Sie krabbeln durch das Loch, das jede Feige an ihrem stumpfen Ende hat, in diese hinein, denn dort befindet sich ja der “Wald“ der weiblichen Feigenblüten. Dadurch bilden die Smyrnafeigen auch kleine Samen, die beim Essen in den Zähnen knirschen.
Das war jetzt die absolute Kurzfassung ihrer Fortpflanzungsbiologie.
Die Smyrnafeigen eignen sich besonders zum Trocknen, wobei sie sich mit einem deutlichen Zuckerbelag überziehen. Dadurch sind sie auch sehr haltbar. Man kennt sie als unvermeidlichen Bestandteil des weihnachtlichen Früchtetellers.
Die neuen Siedler in Amerika hatten neben Zuckerrohr und Bananen auch Smyrnafeigen aus der Türkei im Gepäck und wunderten sich, weshalb diese keine Früchte entwickelten. Die Bocksfeige fehlte halt und mit ihr die Gallwespen. Um 1880 versuchte man in Kalifornien, obwohl man dort schon die fruchttragenden Adria-Feigen hatte, auch die zuckerigeren Smyrnafeigen zu kultivieren.
Ging natürlich nicht.
Erst 1898 kam man dem System auf die Schliche.
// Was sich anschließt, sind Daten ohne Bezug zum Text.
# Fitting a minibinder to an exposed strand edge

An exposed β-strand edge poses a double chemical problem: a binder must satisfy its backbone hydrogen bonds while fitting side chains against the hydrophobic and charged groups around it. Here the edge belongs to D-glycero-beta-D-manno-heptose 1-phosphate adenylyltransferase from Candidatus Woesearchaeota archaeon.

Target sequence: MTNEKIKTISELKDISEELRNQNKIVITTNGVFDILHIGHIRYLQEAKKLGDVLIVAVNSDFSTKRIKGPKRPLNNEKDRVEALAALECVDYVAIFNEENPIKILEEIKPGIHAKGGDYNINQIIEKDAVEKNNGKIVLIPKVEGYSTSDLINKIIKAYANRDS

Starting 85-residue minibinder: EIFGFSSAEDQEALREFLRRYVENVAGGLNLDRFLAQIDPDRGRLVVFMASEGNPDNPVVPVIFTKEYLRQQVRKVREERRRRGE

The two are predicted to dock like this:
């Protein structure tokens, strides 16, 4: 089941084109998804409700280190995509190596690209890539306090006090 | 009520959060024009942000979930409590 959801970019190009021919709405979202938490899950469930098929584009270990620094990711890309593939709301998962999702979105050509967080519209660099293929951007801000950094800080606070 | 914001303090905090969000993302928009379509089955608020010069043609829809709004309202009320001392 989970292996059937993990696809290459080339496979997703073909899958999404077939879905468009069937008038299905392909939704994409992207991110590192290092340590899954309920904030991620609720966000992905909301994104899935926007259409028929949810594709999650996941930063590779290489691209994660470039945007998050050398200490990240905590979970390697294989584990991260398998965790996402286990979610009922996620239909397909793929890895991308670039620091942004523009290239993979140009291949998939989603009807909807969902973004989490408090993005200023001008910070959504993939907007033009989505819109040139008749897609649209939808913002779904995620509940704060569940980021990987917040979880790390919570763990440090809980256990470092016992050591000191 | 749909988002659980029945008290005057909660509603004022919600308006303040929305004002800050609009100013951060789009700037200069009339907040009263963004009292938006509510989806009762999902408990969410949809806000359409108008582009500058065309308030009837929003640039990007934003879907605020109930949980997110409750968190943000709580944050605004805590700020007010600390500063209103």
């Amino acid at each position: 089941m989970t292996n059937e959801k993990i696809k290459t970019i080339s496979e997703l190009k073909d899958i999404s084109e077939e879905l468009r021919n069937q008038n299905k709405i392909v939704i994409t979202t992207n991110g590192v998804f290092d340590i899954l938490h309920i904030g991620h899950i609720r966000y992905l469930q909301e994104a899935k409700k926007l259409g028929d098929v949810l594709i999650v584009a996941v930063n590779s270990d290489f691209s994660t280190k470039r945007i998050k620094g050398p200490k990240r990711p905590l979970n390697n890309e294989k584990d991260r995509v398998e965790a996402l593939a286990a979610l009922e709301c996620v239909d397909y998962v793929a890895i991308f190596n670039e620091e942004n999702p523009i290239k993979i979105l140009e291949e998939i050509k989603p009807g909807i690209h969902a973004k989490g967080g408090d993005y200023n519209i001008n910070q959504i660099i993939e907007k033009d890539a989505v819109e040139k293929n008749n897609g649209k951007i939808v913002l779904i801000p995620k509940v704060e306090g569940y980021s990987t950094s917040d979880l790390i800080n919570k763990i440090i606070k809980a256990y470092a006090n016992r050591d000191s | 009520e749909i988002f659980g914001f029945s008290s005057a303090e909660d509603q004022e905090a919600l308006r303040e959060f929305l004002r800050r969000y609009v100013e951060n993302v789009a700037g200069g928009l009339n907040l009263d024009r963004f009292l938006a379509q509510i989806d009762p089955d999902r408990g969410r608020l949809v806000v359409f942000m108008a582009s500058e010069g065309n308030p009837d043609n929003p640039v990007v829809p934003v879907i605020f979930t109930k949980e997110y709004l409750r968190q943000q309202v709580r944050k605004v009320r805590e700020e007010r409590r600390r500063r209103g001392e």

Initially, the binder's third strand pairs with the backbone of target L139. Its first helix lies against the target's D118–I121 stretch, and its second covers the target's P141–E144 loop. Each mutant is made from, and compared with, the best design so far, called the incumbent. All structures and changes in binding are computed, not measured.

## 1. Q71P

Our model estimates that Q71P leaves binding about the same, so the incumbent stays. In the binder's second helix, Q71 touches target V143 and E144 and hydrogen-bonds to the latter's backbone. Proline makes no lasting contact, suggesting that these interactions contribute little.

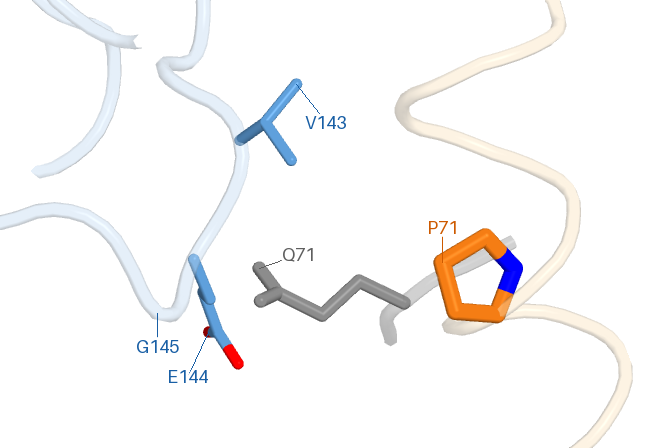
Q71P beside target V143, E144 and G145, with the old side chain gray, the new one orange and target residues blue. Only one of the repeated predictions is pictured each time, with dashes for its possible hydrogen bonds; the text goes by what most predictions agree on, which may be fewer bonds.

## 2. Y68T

Bocksfeigen wurden importiert und zur Sicherheit gleich auch die zugehörigen Gallwespen.
Durch das feine Loch am stumpfen Ende krabbelt die Gallwesepe in die Feige
Und die dritte Gruppe? Dazu zählen die San Pedro Feigen. Sie kürzen den dreistufigen Entwicklungsprozess der Früchte ab auf nur 2 Stufen.
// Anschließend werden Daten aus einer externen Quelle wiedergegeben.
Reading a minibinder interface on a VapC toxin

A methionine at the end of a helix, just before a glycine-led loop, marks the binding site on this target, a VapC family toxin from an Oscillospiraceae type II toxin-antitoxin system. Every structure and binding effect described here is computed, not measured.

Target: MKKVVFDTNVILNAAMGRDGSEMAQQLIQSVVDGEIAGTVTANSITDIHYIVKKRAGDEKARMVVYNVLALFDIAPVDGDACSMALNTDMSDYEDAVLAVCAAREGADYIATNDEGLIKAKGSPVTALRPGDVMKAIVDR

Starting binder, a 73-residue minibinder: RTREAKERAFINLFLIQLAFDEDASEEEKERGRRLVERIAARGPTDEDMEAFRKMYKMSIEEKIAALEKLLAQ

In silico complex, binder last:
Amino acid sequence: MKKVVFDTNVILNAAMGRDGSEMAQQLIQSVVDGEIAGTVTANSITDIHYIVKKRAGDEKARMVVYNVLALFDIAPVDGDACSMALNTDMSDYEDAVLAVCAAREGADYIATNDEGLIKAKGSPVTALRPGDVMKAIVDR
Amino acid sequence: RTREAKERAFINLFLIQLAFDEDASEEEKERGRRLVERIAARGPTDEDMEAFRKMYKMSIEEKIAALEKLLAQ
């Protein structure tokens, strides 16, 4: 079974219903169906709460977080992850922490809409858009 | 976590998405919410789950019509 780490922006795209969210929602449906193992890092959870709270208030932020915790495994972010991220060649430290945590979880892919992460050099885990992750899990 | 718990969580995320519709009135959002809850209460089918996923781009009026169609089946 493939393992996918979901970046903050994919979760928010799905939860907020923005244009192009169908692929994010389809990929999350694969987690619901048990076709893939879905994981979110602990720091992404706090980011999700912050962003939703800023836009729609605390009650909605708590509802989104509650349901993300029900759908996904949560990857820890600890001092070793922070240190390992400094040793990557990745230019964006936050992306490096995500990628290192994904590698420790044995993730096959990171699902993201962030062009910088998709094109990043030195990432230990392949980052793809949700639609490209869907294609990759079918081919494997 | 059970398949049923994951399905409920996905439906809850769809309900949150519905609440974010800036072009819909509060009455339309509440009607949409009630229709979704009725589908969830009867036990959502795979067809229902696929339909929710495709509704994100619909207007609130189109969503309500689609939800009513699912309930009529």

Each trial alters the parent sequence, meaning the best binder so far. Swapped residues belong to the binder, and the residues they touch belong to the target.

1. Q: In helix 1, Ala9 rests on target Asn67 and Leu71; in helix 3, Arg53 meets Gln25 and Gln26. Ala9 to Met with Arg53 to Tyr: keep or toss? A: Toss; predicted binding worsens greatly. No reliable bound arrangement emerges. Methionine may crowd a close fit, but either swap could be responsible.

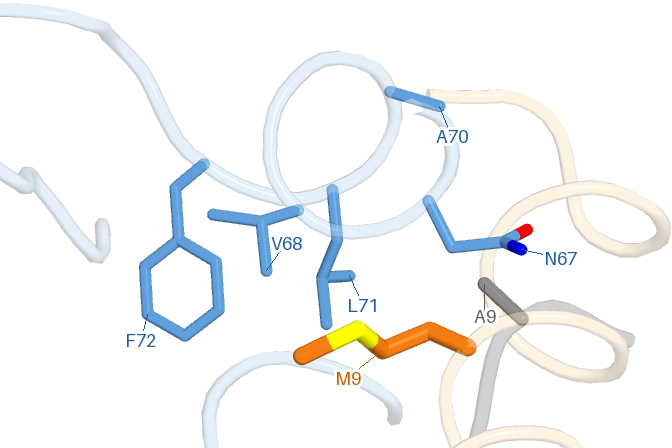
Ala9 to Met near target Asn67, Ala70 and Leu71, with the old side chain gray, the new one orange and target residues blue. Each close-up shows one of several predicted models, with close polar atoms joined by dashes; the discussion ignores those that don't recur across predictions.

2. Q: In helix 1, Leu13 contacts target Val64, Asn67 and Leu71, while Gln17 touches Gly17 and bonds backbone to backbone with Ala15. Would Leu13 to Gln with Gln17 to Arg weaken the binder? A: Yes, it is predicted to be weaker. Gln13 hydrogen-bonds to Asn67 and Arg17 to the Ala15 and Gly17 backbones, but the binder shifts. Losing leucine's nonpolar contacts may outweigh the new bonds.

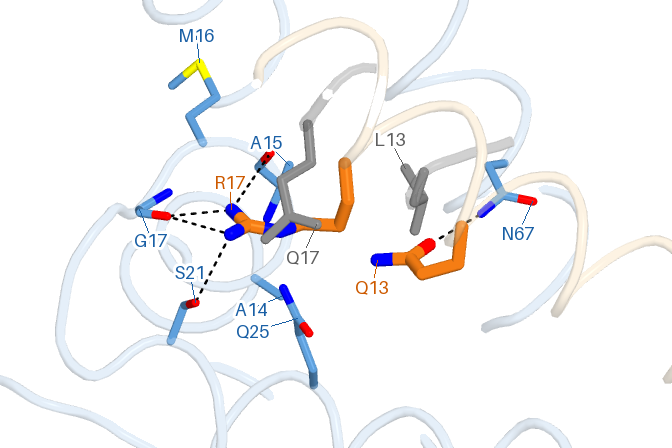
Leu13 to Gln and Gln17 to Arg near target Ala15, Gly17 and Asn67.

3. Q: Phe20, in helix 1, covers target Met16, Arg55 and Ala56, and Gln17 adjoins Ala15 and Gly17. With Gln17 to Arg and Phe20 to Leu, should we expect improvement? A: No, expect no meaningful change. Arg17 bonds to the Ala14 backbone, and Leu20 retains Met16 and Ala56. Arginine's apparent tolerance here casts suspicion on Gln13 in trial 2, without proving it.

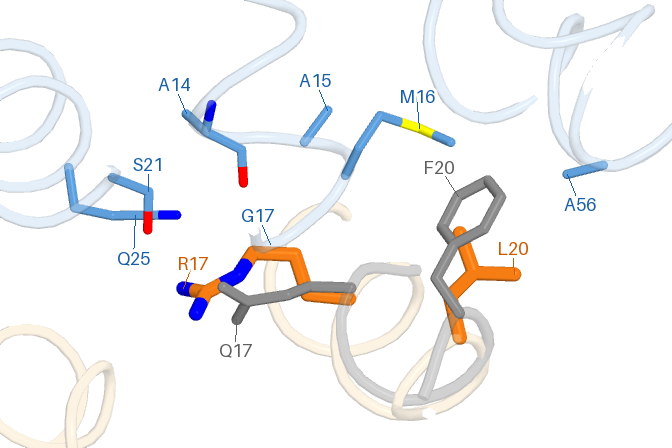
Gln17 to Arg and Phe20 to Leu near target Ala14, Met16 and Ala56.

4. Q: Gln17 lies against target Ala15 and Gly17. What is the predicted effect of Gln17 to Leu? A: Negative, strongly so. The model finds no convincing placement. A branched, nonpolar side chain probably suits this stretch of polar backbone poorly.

Aber das wollen wir nun doch nicht mehr wissen.
Auf unserer Finca haben wir sowohl Feigenbäume, die blaue, längliche Früchte tragen, als auch solche mit hellgrünen Feigen. Erstaunlich ist die Wüchsigkeit der Bäume. Zwei stehen nahe an einer Mauer zum Nachbarn, der sich über die abgeworfenen Früchte, die seinen Hof „verschmutzen“, beschwert hat. Seither werden die beiden stark zurückgeschnitten, was sie aber nur zu verstärktem Wachstum anregt.
Achtung!
Beim Ernten der Früchte, bzw. beim Rückschnitt, ist es wichtig, ein langärmliches Hemd und Handschuhe zu tragen. Zum einen haben die Feigenblätter scharfe, feingezähnte Blattränder, welche die Haut anritzen.Das führt, wenn man nicht sehr robust ist, zu Entzündungsreaktionen oder gleich zu allergischen Ausschlägen. Zum andern enthält die Feige auch einen weißen Milchsaft, der auf der Haut wegen seines Psoralengehalts im Licht zu phototoxischen, entzündlichen Reaktionen führt.